(Stored data)
=======
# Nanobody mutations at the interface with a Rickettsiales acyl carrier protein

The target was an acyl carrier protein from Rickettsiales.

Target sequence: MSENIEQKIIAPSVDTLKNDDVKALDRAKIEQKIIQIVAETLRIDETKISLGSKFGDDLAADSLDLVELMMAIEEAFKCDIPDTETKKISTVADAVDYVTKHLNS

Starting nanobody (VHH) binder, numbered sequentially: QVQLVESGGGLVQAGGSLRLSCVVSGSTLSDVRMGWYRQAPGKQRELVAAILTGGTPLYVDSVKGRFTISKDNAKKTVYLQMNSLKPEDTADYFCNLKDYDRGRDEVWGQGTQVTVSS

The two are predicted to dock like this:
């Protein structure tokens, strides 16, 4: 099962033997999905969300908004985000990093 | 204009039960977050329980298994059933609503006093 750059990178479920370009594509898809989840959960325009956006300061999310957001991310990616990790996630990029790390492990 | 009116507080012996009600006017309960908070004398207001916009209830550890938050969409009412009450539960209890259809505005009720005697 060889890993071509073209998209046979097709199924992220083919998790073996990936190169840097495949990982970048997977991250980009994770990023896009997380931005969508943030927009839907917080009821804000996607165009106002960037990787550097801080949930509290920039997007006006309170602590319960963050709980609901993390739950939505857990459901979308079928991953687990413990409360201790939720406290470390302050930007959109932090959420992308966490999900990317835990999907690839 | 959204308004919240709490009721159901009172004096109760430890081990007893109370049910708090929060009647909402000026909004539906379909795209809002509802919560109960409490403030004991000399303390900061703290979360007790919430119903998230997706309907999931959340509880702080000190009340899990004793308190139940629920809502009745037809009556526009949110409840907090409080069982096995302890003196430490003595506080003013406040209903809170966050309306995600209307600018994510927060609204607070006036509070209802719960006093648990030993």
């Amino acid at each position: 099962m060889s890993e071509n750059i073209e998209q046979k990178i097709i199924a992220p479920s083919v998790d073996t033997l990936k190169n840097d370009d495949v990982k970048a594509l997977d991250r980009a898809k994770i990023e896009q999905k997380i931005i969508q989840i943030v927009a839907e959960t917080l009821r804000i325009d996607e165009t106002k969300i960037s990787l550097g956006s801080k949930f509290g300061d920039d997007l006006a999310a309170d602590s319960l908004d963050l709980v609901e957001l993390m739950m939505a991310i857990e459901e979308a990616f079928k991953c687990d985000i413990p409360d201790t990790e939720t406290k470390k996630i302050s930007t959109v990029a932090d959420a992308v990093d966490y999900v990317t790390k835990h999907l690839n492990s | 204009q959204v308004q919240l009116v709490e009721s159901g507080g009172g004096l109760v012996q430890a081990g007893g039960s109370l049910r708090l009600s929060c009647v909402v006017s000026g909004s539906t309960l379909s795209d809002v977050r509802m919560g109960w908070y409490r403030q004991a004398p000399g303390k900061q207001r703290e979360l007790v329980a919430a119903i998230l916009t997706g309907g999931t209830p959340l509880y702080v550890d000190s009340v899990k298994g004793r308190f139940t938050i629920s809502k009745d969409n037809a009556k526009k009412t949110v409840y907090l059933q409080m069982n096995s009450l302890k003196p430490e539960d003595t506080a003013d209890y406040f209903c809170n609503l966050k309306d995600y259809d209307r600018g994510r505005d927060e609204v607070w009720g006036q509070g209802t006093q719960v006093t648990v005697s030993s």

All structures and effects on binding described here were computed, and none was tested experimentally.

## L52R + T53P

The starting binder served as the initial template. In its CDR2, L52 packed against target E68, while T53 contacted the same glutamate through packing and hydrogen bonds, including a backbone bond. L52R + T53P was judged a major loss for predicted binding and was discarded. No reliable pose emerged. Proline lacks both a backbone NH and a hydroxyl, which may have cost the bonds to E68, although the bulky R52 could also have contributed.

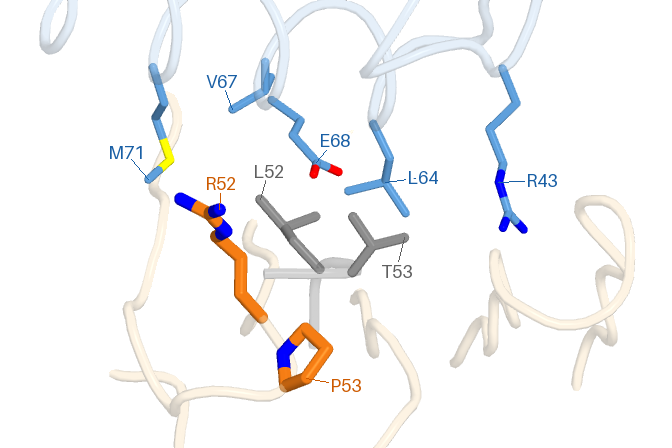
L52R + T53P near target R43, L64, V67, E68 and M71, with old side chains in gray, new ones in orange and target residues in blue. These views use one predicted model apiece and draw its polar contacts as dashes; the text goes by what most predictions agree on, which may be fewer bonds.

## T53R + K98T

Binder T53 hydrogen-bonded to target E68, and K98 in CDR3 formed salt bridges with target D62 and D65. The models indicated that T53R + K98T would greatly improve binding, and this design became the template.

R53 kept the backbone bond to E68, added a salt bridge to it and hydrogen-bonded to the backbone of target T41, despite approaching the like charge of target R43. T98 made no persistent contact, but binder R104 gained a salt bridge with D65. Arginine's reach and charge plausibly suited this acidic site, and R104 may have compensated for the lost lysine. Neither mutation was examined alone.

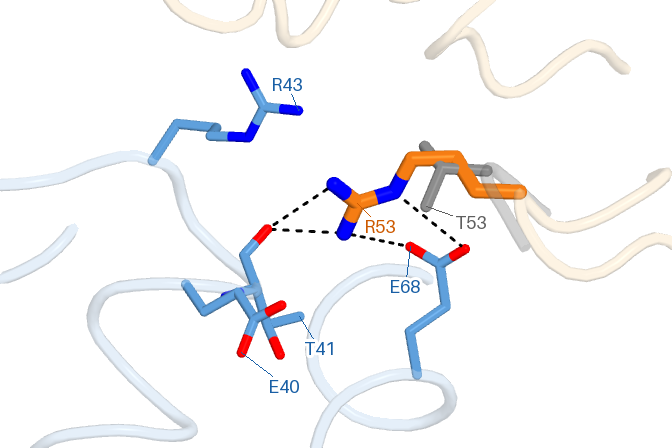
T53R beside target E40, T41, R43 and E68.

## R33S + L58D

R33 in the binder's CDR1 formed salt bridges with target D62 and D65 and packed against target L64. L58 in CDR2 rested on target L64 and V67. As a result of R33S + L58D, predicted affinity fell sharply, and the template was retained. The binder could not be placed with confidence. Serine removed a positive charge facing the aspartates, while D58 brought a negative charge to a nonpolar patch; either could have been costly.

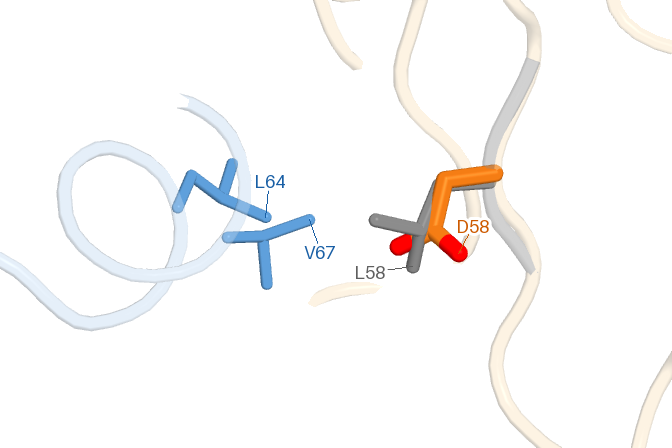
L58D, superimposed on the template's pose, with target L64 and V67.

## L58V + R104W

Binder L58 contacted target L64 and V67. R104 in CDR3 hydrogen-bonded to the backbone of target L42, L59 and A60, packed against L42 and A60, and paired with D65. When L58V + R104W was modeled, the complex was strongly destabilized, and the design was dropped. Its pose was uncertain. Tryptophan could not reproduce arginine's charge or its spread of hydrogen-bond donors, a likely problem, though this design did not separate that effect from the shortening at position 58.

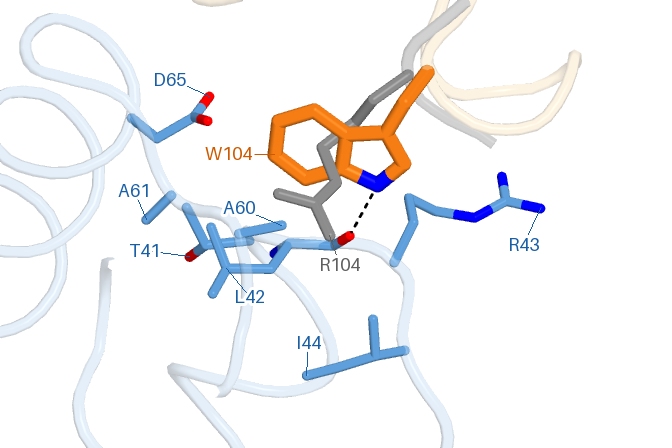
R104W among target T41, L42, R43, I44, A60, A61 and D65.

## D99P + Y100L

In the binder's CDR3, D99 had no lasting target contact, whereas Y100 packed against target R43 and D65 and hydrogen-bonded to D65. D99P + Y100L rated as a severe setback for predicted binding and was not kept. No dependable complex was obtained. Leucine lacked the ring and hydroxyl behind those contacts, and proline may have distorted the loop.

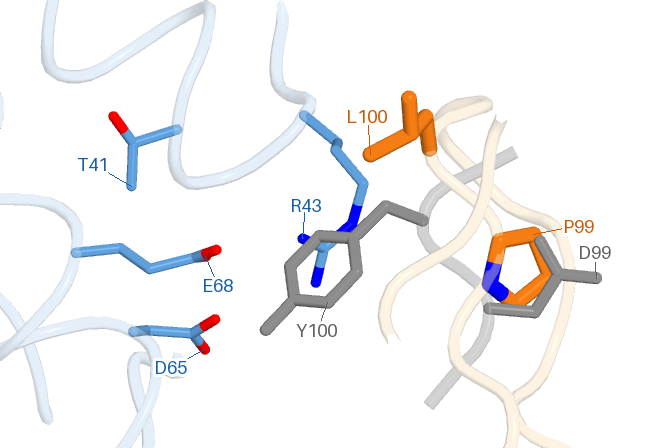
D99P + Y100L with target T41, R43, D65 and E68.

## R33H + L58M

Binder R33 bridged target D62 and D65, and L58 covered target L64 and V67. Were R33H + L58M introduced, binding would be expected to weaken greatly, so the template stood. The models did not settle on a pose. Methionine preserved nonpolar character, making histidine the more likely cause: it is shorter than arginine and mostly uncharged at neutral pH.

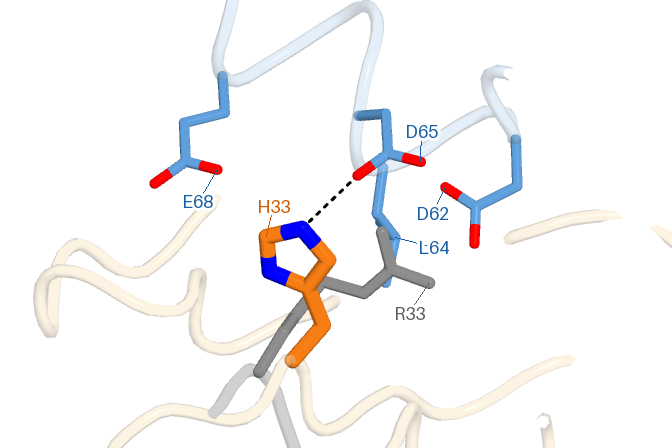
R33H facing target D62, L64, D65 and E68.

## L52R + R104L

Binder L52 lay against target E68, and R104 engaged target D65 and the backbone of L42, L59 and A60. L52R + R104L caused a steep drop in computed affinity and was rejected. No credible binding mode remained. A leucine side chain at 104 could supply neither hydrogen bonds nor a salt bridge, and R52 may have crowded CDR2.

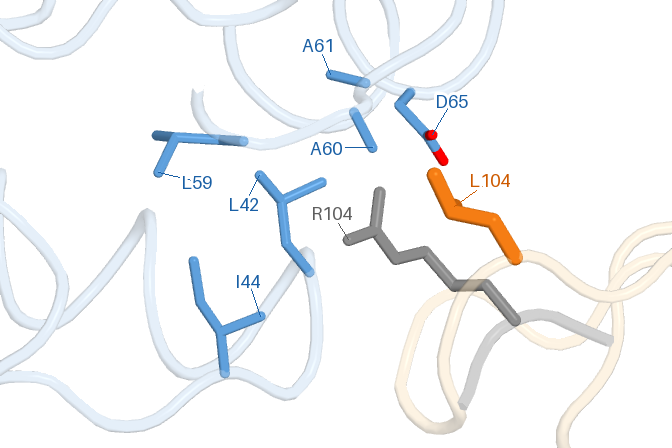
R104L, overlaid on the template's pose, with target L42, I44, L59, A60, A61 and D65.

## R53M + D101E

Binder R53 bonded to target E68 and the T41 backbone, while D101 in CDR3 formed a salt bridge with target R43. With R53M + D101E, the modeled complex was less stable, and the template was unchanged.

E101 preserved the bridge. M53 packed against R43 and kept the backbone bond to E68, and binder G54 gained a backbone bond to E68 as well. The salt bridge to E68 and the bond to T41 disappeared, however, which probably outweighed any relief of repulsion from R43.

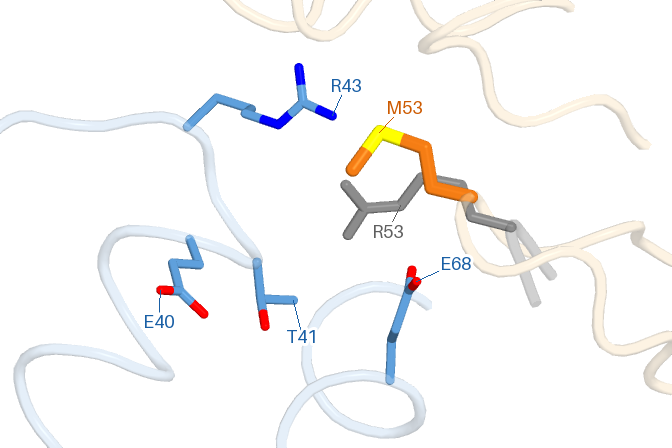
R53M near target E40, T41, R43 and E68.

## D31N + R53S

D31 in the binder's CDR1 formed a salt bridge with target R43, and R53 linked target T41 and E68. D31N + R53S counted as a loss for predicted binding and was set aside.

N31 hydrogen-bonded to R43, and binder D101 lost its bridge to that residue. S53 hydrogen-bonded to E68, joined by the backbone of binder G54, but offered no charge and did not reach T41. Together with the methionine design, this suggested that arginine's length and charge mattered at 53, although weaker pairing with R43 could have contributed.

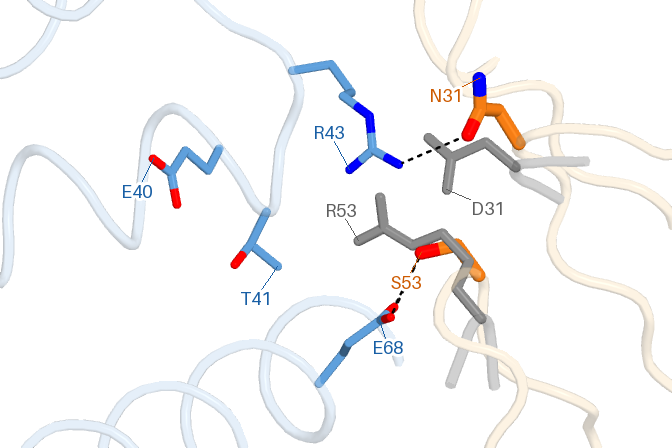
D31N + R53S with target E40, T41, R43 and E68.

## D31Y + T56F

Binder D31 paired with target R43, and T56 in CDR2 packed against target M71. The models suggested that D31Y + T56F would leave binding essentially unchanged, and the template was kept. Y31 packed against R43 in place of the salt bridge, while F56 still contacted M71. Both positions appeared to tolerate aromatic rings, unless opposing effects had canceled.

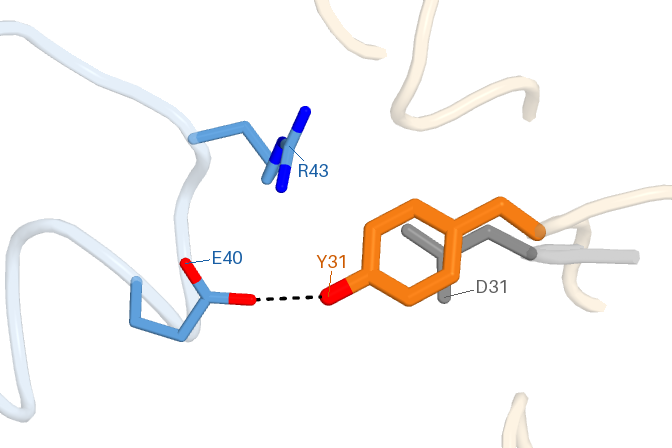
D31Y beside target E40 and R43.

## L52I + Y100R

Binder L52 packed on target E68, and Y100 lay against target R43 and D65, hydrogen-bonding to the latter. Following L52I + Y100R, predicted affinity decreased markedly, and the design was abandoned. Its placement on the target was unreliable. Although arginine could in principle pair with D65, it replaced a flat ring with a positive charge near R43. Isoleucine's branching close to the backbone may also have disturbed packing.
=======
▸ Exercise objective:
In the records above, collect each line with "beside".

▸ Result of this task:
T53R beside target E40, T41, R43 and E68.
D31Y beside target E40 and R43.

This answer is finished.